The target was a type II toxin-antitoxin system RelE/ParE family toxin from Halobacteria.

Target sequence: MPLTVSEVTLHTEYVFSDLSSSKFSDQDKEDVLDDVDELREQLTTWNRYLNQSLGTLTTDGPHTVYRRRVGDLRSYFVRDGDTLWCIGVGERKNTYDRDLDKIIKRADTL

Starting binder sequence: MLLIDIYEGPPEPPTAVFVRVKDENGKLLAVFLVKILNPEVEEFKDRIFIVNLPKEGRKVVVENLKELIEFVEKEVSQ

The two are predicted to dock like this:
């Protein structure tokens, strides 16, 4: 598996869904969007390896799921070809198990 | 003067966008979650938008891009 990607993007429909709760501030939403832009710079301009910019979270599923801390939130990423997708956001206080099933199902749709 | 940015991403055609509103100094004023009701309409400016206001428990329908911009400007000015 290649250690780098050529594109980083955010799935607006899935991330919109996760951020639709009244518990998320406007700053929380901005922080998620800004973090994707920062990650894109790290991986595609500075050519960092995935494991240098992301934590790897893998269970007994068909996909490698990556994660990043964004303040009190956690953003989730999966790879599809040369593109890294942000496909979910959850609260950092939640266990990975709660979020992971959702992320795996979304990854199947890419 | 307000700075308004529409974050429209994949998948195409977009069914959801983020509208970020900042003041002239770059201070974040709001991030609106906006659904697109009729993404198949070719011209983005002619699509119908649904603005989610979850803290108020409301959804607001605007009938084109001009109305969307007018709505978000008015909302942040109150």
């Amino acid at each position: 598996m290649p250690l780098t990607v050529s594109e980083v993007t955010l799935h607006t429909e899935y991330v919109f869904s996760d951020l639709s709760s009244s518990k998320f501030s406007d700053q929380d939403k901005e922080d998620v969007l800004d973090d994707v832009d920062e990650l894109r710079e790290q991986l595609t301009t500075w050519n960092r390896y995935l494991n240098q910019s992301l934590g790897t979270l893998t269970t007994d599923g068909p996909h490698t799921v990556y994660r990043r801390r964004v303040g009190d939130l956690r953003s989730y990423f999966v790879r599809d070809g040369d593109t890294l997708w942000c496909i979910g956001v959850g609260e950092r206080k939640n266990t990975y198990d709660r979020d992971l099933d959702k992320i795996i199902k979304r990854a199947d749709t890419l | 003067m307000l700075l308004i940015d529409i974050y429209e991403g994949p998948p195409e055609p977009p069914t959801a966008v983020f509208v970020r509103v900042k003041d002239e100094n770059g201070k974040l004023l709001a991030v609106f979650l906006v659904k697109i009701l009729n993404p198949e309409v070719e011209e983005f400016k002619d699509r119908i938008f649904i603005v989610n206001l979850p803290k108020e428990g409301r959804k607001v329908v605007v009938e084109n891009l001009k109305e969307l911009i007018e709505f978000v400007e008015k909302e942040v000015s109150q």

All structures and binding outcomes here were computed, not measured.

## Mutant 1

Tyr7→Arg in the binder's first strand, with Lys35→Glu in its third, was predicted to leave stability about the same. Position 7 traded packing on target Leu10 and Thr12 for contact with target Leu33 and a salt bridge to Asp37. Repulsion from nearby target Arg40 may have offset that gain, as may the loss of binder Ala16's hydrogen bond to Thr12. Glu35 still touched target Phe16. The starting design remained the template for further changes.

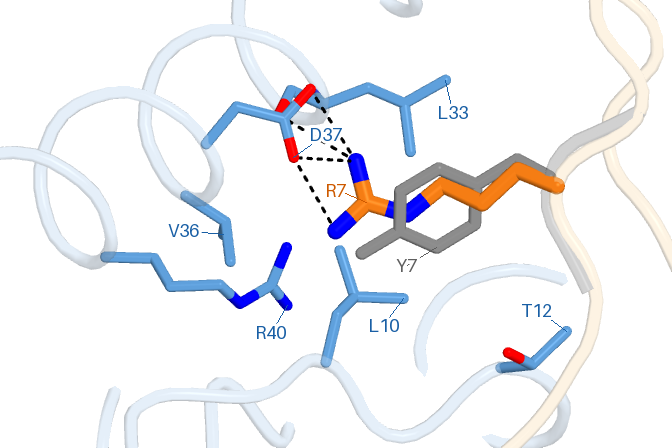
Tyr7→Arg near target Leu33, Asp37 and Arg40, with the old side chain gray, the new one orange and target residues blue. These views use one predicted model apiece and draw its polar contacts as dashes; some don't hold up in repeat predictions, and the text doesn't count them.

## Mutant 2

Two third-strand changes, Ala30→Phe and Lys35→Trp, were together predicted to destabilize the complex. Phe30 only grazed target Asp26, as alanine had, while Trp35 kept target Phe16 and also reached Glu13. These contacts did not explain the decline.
══════════════════════════════
With the pictures omitted, give every line above again exactly.

● REPLY:
The target was a type II toxin-antitoxin system RelE/ParE family toxin from Halobacteria.

Target sequence: MPLTVSEVTLHTEYVFSDLSSSKFSDQDKEDVLDDVDELREQLTTWNRYLNQSLGTLTTDGPHTVYRRRVGDLRSYFVRDGDTLWCIGVGERKNTYDRDLDKIIKRADTL

Starting binder sequence: MLLIDIYEGPPEPPTAVFVRVKDENGKLLAVFLVKILNPEVEEFKDRIFIVNLPKEGRKVVVENLKELIEFVEKEVSQ

The two are predicted to dock like this:
């Protein structure tokens, strides 16, 4: 598996869904969007390896799921070809198990 | 003067966008979650938008891009 990607993007429909709760501030939403832009710079301009910019979270599923801390939130990423997708956001206080099933199902749709 | 940015991403055609509103100094004023009701309409400016206001428990329908911009400007000015 290649250690780098050529594109980083955010799935607006899935991330919109996760951020639709009244518990998320406007700053929380901005922080998620800004973090994707920062990650894109790290991986595609500075050519960092995935494991240098992301934590790897893998269970007994068909996909490698990556994660990043964004303040009190956690953003989730999966790879599809040369593109890294942000496909979910959850609260950092939640266990990975709660979020992971959702992320795996979304990854199947890419 | 307000700075308004529409974050429209994949998948195409977009069914959801983020509208970020900042003041002239770059201070974040709001991030609106906006659904697109009729993404198949070719011209983005002619699509119908649904603005989610979850803290108020409301959804607001605007009938084109001009109305969307007018709505978000008015909302942040109150």
């Amino acid at each position: 598996m290649p250690l780098t990607v050529s594109e980083v993007t955010l799935h607006t429909e899935y991330v919109f869904s996760d951020l639709s709760s009244s518990k998320f501030s406007d700053q929380d939403k901005e922080d998620v969007l800004d973090d994707v832009d920062e990650l894109r710079e790290q991986l595609t301009t500075w050519n960092r390896y995935l494991n240098q910019s992301l934590g790897t979270l893998t269970t007994d599923g068909p996909h490698t799921v990556y994660r990043r801390r964004v303040g009190d939130l956690r953003s989730y990423f999966v790879r599809d070809g040369d593109t890294l997708w942000c496909i979910g956001v959850g609260e950092r206080k939640n266990t990975y198990d709660r979020d992971l099933d959702k992320i795996i199902k979304r990854a199947d749709t890419l | 003067m307000l700075l308004i940015d529409i974050y429209e991403g994949p998948p195409e055609p977009p069914t959801a966008v983020f509208v970020r509103v900042k003041d002239e100094n770059g201070k974040l004023l709001a991030v609106f979650l906006v659904k697109i009701l009729n993404p198949e309409v070719e011209e983005f400016k002619d699509r119908i938008f649904i603005v989610n206001l979850p803290k108020e428990g409301r959804k607001v329908v605007v009938e084109n891009l001009k109305e969307l911009i007018e709505f978000v400007e008015k909302e942040v000015s109150q």

All structures and binding outcomes here were computed, not measured.

## Mutant 1

Tyr7→Arg in the binder's first strand, with Lys35→Glu in its third, was predicted to leave stability about the same. Position 7 traded packing on target Leu10 and Thr12 for contact with target Leu33 and a salt bridge to Asp37. Repulsion from nearby target Arg40 may have offset that gain, as may the loss of binder Ala16's hydrogen bond to Thr12. Glu35 still touched target Phe16. The starting design remained the template for further changes.

Tyr7→Arg near target Leu33, Asp37 and Arg40, with the old side chain gray, the new one orange and target residues blue. These views use one predicted model apiece and draw its polar contacts as dashes; some don't hold up in repeat predictions, and the text doesn't count them.

## Mutant 2

Two third-strand changes, Ala30→Phe and Lys35→Trp, were together predicted to destabilize the complex. Phe30 only grazed target Asp26, as alanine had, while Trp35 kept target Phe16 and also reached Glu13. These contacts did not explain the decline.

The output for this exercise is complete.